Elena had flinched but then she seemed to gather her courage to answer him with spirit. “I know you’ll never forgive me,” she said. “You were always pitiless. But Rufio wasn’t like you. He was generous and kind, and he would have forgiven me.”
“What man forgives the woman who kills him?” Maurizio demanded.
“I didn’t kill Rufio,” Elena said emotionally.
“You knew he was suicidal and you let him die.”
“But I didn’t know.”
“In his last letter to me, he said he’d told you—”
“It’s not true,” Elena cried.
“Rufio was never a liar. He said he told you and I believe him. No doubt you had your own reasons for keeping silent.”
“If I’d known, I would have tried to stop him, I swear it,” Elena cried. “I’d never have hurt Rufio. I—I…” she checked herself.
“Surely you won’t dare to say you loved him?” Maurizio jeered.
“I—I was very fond of him,” Elena faltered. “He was a dear boy. When he started flirting with me, I thought it was just a game.”
“As it was to you.”
“I never knew he took it so seriously until—until it was too late. Oh, God!” Elena buried her face in her hands and wept.

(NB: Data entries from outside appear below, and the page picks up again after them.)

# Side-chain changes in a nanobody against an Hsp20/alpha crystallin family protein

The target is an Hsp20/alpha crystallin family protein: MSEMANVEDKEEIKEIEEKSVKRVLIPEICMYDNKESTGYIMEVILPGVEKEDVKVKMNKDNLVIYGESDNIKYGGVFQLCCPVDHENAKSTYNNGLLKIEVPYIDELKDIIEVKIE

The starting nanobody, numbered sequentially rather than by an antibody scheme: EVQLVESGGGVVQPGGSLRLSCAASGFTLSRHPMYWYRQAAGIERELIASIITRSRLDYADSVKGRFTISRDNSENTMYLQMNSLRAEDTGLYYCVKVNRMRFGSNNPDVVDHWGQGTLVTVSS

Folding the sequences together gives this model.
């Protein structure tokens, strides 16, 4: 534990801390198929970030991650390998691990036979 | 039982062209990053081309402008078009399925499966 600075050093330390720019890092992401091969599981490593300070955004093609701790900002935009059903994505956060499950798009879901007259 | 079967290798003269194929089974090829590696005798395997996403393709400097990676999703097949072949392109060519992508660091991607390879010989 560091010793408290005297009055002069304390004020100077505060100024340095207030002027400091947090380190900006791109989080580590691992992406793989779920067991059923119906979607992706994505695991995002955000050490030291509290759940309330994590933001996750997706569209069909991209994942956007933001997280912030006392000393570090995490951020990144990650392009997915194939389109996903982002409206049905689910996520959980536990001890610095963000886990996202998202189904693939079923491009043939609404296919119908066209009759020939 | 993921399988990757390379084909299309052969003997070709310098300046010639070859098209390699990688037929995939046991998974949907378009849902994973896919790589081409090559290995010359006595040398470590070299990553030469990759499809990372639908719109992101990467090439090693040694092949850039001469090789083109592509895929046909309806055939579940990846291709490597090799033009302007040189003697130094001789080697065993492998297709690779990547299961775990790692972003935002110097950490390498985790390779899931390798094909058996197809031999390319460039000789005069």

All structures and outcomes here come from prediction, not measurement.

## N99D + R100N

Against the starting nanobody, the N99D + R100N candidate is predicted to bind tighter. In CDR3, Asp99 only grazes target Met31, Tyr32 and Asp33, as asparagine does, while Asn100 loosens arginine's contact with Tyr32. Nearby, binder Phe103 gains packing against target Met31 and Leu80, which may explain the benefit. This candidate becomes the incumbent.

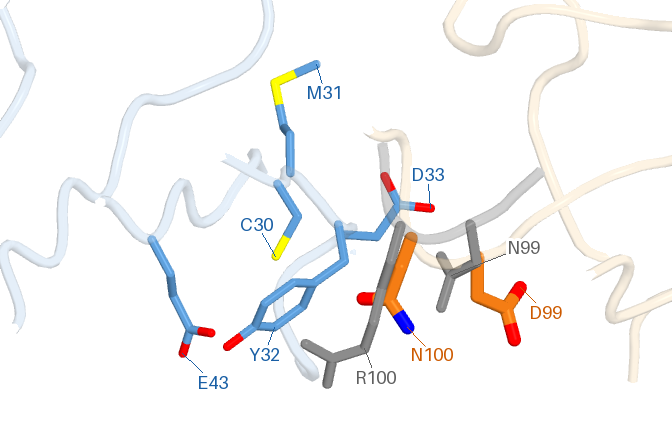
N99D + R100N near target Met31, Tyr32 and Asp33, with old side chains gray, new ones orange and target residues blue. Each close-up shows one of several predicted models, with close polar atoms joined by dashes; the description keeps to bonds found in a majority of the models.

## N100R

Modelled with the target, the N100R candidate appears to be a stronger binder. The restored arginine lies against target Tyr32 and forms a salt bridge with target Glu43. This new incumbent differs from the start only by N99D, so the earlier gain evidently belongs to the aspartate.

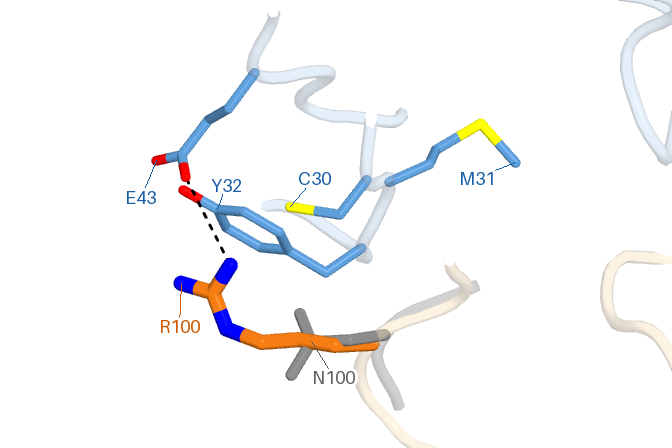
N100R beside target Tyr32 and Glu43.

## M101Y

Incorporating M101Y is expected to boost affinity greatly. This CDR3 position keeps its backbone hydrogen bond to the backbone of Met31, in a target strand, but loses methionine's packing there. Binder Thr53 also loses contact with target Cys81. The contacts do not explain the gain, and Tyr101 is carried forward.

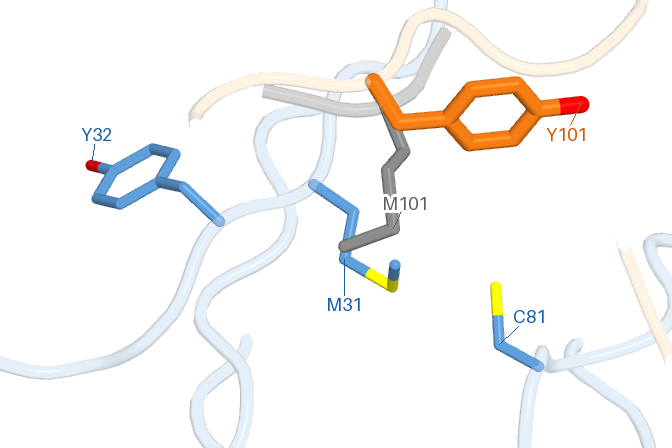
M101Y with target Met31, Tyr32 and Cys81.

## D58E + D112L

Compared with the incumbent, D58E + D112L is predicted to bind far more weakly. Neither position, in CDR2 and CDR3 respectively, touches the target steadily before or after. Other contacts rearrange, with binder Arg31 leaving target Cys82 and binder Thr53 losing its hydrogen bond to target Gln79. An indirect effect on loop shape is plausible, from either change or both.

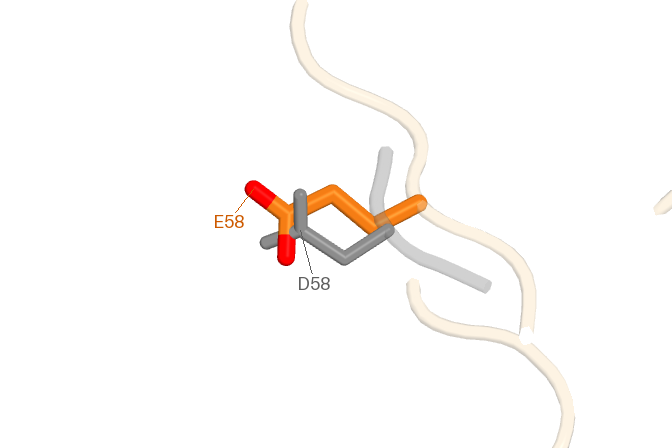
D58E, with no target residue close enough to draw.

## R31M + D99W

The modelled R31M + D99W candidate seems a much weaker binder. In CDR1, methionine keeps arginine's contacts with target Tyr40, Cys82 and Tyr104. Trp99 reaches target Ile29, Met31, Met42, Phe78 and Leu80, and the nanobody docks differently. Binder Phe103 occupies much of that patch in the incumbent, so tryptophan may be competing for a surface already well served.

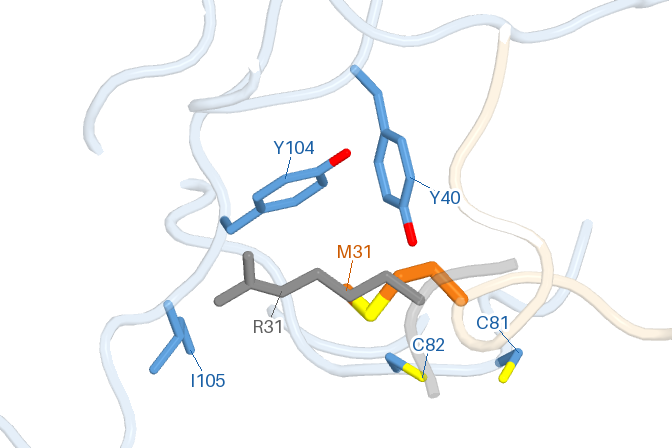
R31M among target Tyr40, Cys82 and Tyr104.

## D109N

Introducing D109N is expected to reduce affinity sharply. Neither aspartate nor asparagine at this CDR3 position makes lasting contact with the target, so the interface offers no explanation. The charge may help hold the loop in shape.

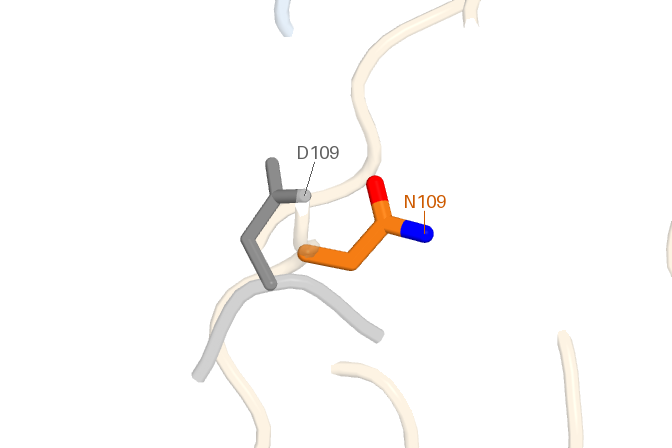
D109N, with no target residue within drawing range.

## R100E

Terri put her arms around her, and Elena instinctively turned toward her.
But Maurizio didn’t soften. “What a pretty performance!” he said harshly. “But my brother still lies buried in that marble because you were heartless.”
“If there was anything I could do to bring him back…” Elena sobbed. “But I c
an’t—I can’t.”
“No, you can’t,” Maurizio agreed. “And so events must take their course, contessa.”

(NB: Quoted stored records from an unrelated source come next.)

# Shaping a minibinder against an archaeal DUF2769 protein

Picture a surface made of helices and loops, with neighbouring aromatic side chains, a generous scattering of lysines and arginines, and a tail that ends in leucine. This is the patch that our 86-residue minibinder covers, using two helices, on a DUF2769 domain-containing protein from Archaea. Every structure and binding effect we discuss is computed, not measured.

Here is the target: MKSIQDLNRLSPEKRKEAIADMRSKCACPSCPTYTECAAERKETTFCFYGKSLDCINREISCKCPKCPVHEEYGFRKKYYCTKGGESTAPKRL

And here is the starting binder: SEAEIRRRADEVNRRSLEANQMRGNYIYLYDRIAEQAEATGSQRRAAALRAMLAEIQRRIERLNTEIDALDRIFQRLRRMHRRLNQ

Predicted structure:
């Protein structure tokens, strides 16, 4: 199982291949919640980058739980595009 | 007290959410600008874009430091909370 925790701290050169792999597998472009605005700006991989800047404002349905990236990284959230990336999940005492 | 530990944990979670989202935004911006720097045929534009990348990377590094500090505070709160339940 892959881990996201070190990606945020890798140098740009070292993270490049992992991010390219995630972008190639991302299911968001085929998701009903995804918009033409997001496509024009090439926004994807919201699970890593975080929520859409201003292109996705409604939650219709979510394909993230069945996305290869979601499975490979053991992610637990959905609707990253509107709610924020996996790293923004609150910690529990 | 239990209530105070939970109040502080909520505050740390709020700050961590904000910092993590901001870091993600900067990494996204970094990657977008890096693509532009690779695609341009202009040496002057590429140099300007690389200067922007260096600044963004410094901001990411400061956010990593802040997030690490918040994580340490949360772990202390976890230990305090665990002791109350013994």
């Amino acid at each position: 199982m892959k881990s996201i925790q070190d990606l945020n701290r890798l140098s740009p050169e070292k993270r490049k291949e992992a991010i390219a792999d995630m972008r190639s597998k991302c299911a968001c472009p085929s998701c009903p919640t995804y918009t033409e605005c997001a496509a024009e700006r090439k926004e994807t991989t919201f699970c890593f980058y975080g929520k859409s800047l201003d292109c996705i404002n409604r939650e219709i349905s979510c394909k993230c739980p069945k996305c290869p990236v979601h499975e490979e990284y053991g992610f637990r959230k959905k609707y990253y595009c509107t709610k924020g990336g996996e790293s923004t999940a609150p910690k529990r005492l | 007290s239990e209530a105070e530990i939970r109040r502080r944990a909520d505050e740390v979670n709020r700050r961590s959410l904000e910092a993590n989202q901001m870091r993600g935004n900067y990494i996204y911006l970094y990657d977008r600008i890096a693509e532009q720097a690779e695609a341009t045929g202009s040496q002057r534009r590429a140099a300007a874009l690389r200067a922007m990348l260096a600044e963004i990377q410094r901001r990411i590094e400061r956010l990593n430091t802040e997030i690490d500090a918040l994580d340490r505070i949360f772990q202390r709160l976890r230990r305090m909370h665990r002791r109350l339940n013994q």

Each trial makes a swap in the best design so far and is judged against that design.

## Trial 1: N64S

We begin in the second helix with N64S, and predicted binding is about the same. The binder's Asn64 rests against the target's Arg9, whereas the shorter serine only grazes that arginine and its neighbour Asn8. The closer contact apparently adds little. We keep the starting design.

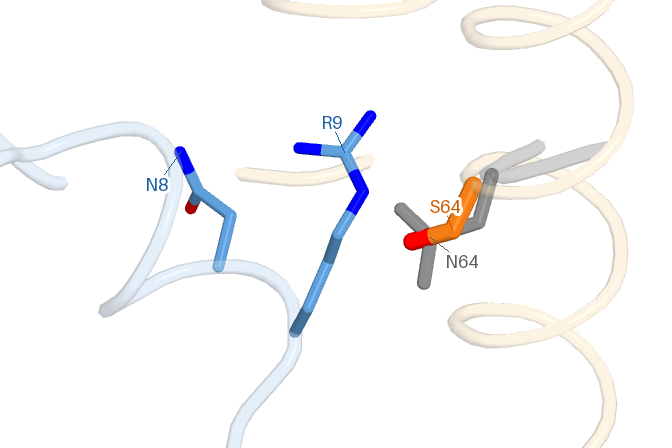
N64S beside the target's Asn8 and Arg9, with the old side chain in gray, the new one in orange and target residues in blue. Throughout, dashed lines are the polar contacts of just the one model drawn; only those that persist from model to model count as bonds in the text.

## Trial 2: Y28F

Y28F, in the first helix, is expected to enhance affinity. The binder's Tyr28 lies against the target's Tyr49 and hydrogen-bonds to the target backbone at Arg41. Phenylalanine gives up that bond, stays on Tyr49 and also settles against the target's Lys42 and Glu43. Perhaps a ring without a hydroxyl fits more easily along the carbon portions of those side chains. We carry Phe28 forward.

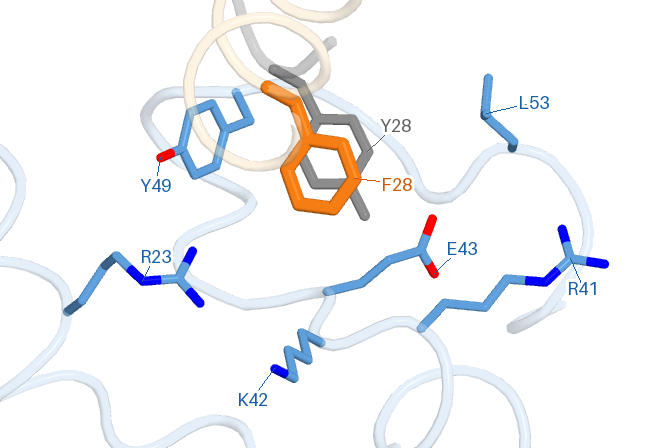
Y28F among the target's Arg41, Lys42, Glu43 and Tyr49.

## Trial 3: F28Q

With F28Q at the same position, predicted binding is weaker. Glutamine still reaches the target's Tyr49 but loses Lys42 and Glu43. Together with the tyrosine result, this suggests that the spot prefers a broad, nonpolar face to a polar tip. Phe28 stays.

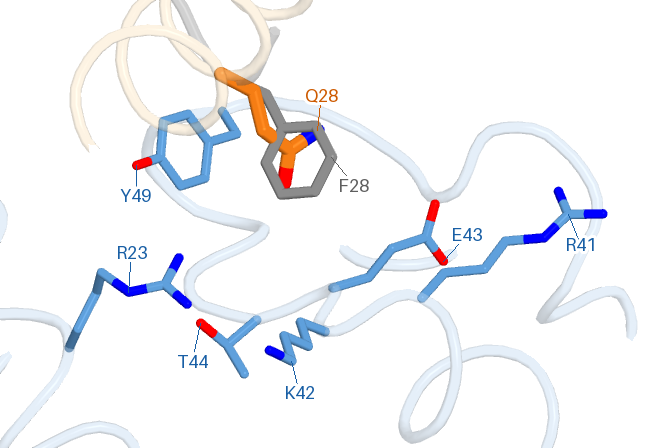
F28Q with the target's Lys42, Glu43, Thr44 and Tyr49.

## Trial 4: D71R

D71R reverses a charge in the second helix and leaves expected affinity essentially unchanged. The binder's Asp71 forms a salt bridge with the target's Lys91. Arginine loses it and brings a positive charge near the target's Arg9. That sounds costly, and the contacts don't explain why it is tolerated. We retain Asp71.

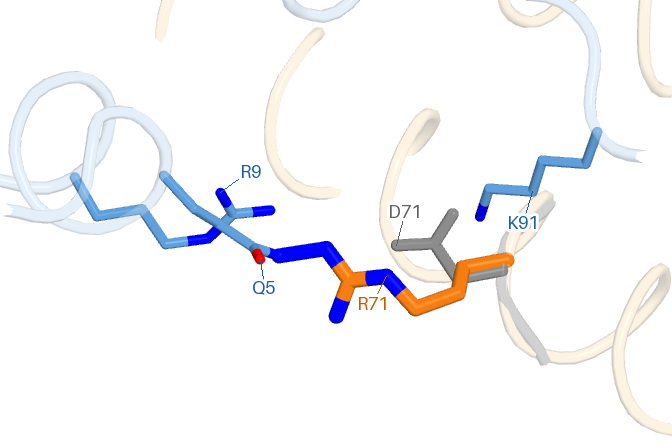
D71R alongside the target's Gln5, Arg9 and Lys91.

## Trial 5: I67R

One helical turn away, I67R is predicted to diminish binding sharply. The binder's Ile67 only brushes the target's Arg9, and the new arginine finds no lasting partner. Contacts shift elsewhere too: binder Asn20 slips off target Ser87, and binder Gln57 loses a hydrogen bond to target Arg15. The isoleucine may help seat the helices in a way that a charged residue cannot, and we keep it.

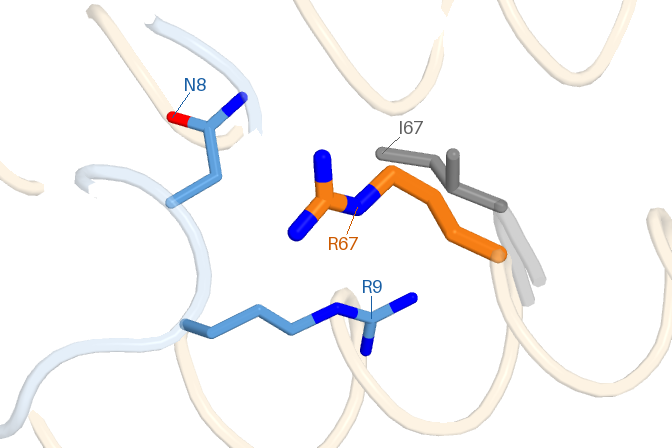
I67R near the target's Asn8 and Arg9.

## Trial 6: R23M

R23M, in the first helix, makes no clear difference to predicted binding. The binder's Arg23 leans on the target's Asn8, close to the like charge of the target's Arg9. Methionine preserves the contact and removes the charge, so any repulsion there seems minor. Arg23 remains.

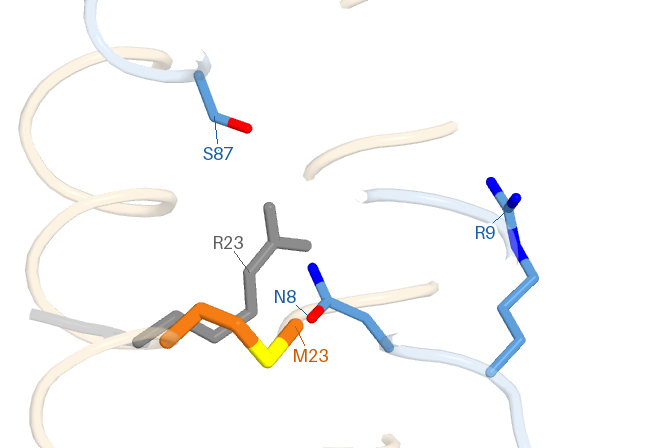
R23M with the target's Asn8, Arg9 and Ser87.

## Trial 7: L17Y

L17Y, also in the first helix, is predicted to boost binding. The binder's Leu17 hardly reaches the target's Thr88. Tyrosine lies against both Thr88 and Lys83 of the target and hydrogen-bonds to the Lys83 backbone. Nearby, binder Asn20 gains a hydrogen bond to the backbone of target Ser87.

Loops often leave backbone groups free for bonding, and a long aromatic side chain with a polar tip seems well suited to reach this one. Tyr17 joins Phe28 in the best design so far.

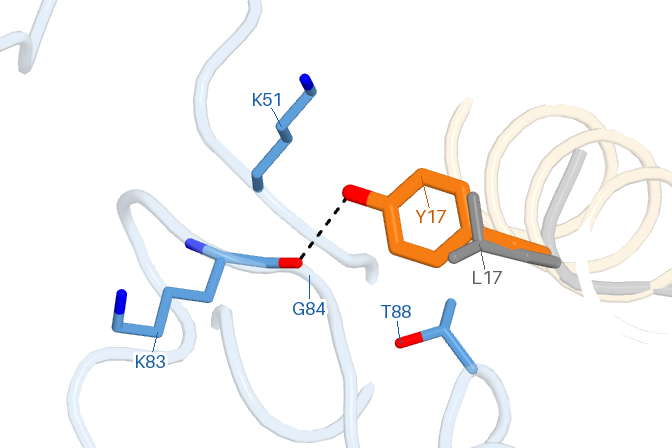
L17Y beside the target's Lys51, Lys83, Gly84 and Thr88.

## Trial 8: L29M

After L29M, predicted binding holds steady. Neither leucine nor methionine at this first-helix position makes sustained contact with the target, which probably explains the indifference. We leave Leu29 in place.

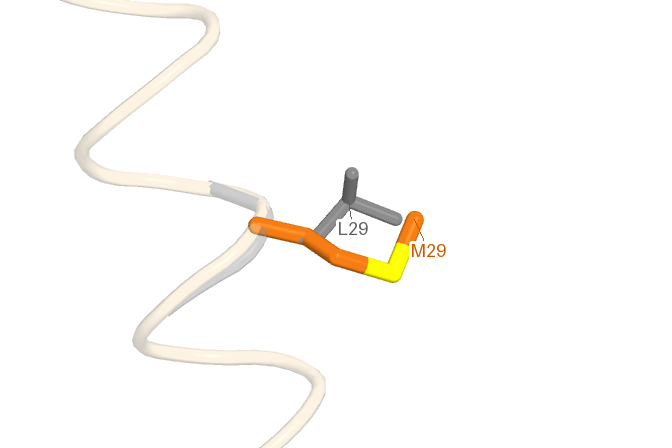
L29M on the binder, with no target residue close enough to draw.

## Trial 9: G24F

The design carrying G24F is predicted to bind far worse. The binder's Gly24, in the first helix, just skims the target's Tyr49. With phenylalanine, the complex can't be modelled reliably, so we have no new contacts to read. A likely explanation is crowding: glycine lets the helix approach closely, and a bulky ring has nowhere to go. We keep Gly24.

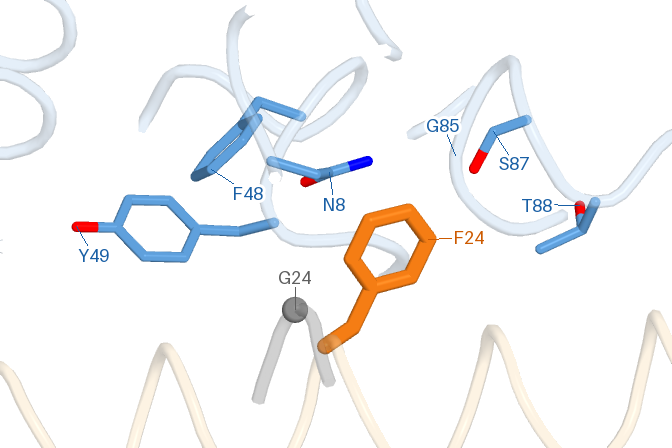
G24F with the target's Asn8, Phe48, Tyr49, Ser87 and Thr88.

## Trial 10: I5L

Elena looked up imploringly but Maurizio’s expression was stony. With a little cry, she turned and fled. Terri didn’t try to follow her. She would comfort Elena later. First, she had unfinished business to take care of.
Maurizio glowered at Terri. “You shouldn’t have done that,” he said. “Do you think you’ve made things any better?”
“I’ve forced you out into the open where at least she can see you working against her.”
“Just how open do you mean to be? Are you going to tell her who you are?”
She took a long breath. “I don’t know. I sometimes wonder if she guesses.”
He nodded. “Perhaps she doesn’t want to know. You’re as much of a threat to her as I am—as Rufio was.”
“At any rate, you must see now that she’s not as heartless as you thought. She’s truly sorry about Rufio’s death.”
“Then she should have prevented it when she had the chance.”
“But you heard her say—”
“Yes, I heard her and I didn’t believe a word of it. Such a pretty performance, including flowers for effect.” Maurizio began to strip away the flowers Elena had placed in the urn, but Terri seized his hands.
“Stop it!” she said fiercely. “She meant well, but you’re so eaten up with hate and mistrust that you can’t see anyone straight.”
“I thought I saw you straight,” he retorted. “But now I see you siding with my enemy.”
“I’m not siding with your enemy, Maurizio. I am your enemy. I thought I loved you, but now I see there’s no one there to love, just a shell with nothing inside but revenge. I thought you loved me, but you can’t love anyone.”
He flinched as if she’d struck him. “Have you finished?” he demanded coldly.
“Yes, except for this. Find my brother and restore him to me safely. Otherwise, I’ll remember the lesson you’ve taught me about vendetta.”
She turned and ran away from him. A public motor boat had arrived at the landing stage and she hurried onto it. As it drew away into the lagoon, she saw Maurizio emerge, looking for her. She watched as the distance between them grew. In her morbid state, that growing width of water seemed symbolic. Her heart felt like lead within her but her jaw was set. She would not let herself weaken now.